Now I know what happens next. I'll once again be characterized as carrying the CCCA's water. (No one's ever used that phrase with me actually. They've instead used more colorful language that describes the social hierarchy of maximum-security prisons.) And I know how defensive this sounds because I've tried many different ways to articulate it and they all sound the same. So I'll just say it like it is. I try to let professionals in the cabling industry know about the actions of the CCCA not because I'm in it to advance their cause. Rather, I believe the association can and does exert influence that can affect the purchase and use of cabling products and systems. That's a very practical concern for the aforementioned professionals who design, install and use cabling systems on a daily basis. They (You) should at least have the opportunity to know the direction in which the industry's market-share leaders are pushing the marketplace.
2 comments:
Before there were categories we had this kind of thing happening all the time. Distys were quoting all sorts of variations of cables that were "just as good".
Verifying claims and publicly discussing the fallout is good for the industry and its customers.
Sometimes good enough isn't, pointing out fraud will save lives, could be yours.
Having worked in 3 levels of the business- distribution, manufacturer, and contractor- I can confirm the value of the CCA's actions to validate performance. I have seen all over how the 'price-only' crowd works on customers who aren't able to differentiate one cat 6 from another, for example.
I see customers and consultants who are uneducated about patch cords, using $1.50 so-called category 6 cords on a tier-one infrastructure. What service does this lack of direction from the under-educated engineer / consultant provide?
I see people specifying and requiring 50 micron fiber, thinking they're getting LOMMF OM3, when the low cost guy brings OM2 because the performance isn't called out or understood.
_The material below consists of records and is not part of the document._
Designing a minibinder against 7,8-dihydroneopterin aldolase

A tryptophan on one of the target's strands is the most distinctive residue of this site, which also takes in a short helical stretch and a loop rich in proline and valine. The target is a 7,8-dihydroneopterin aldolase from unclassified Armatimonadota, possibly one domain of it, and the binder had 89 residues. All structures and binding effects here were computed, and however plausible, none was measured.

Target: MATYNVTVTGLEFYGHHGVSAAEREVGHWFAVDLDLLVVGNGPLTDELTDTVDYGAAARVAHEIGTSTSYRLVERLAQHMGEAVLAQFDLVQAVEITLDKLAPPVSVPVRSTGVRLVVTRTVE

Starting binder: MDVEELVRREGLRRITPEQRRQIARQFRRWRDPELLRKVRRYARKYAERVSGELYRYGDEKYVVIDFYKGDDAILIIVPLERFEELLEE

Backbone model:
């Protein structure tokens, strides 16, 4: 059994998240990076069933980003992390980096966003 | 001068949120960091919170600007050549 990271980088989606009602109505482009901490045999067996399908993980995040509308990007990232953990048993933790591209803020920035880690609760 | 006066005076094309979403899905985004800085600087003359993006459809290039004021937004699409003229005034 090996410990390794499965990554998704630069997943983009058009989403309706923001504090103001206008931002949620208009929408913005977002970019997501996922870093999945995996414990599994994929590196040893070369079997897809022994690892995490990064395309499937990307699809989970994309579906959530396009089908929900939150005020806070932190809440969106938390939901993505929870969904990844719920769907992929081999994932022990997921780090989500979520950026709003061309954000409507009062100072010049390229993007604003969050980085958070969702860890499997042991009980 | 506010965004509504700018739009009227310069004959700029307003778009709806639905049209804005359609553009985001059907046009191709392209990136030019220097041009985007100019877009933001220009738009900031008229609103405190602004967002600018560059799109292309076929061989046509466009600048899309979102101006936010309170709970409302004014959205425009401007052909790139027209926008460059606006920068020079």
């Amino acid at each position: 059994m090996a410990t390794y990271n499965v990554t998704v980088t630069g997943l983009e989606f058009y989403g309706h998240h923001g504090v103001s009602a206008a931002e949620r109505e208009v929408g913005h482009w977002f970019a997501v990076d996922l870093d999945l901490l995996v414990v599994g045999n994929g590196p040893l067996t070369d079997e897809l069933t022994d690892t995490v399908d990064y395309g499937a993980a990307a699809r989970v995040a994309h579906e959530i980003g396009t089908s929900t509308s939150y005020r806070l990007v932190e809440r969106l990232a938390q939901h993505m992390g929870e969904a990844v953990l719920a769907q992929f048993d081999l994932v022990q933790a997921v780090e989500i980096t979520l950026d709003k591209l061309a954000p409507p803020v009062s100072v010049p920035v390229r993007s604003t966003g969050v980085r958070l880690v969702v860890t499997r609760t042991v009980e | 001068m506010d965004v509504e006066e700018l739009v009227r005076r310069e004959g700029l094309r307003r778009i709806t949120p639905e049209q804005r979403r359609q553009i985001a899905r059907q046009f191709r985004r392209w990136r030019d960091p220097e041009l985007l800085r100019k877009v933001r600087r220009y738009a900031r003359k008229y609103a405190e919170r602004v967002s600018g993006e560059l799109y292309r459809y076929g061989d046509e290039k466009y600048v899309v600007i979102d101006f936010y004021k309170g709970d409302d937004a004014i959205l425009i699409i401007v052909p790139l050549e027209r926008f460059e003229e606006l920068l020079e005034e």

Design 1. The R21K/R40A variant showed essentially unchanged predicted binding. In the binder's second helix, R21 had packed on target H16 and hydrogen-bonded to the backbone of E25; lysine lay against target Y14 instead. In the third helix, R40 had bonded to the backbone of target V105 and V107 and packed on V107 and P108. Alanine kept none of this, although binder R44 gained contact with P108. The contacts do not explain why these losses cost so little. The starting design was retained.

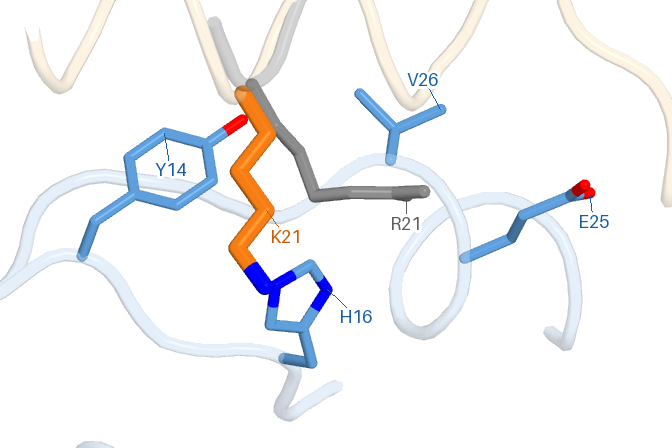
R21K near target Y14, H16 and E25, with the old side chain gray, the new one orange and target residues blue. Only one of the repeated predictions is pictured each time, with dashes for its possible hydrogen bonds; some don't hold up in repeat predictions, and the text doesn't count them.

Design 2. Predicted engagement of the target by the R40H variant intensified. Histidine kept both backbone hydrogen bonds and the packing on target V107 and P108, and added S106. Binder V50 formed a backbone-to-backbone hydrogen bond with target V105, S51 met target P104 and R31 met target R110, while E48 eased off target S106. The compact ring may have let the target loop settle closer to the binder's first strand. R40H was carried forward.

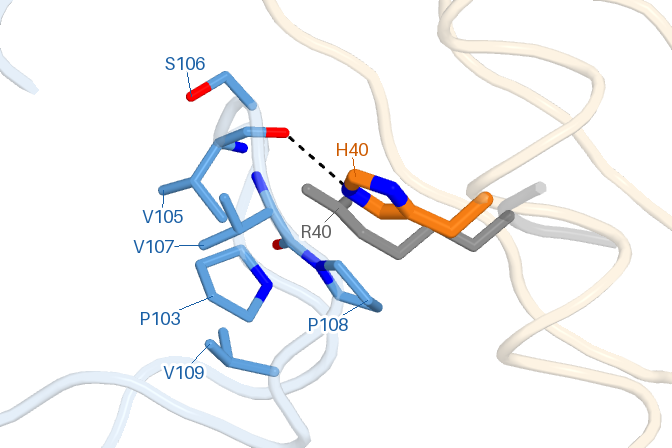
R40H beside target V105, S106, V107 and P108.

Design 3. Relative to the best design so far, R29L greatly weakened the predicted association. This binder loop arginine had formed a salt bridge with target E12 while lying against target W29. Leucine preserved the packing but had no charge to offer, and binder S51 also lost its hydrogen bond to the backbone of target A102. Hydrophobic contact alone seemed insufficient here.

I've long disliked the 'category' label for cabling. Instead, I have wanted the magic want to start over with throughput or bandwidth performance-based cabling, not electrical property-based cabling. It's tough to educate a customer on the appropriate gigabit cabling when 5e or 6 are categorically both the same for switch throughput. Both carry gig and neither carries 10 gig. I know the difference, but a better standard would have made this a mute point.
...To sum it up: a performance-based standard with test reports included- that's my better world.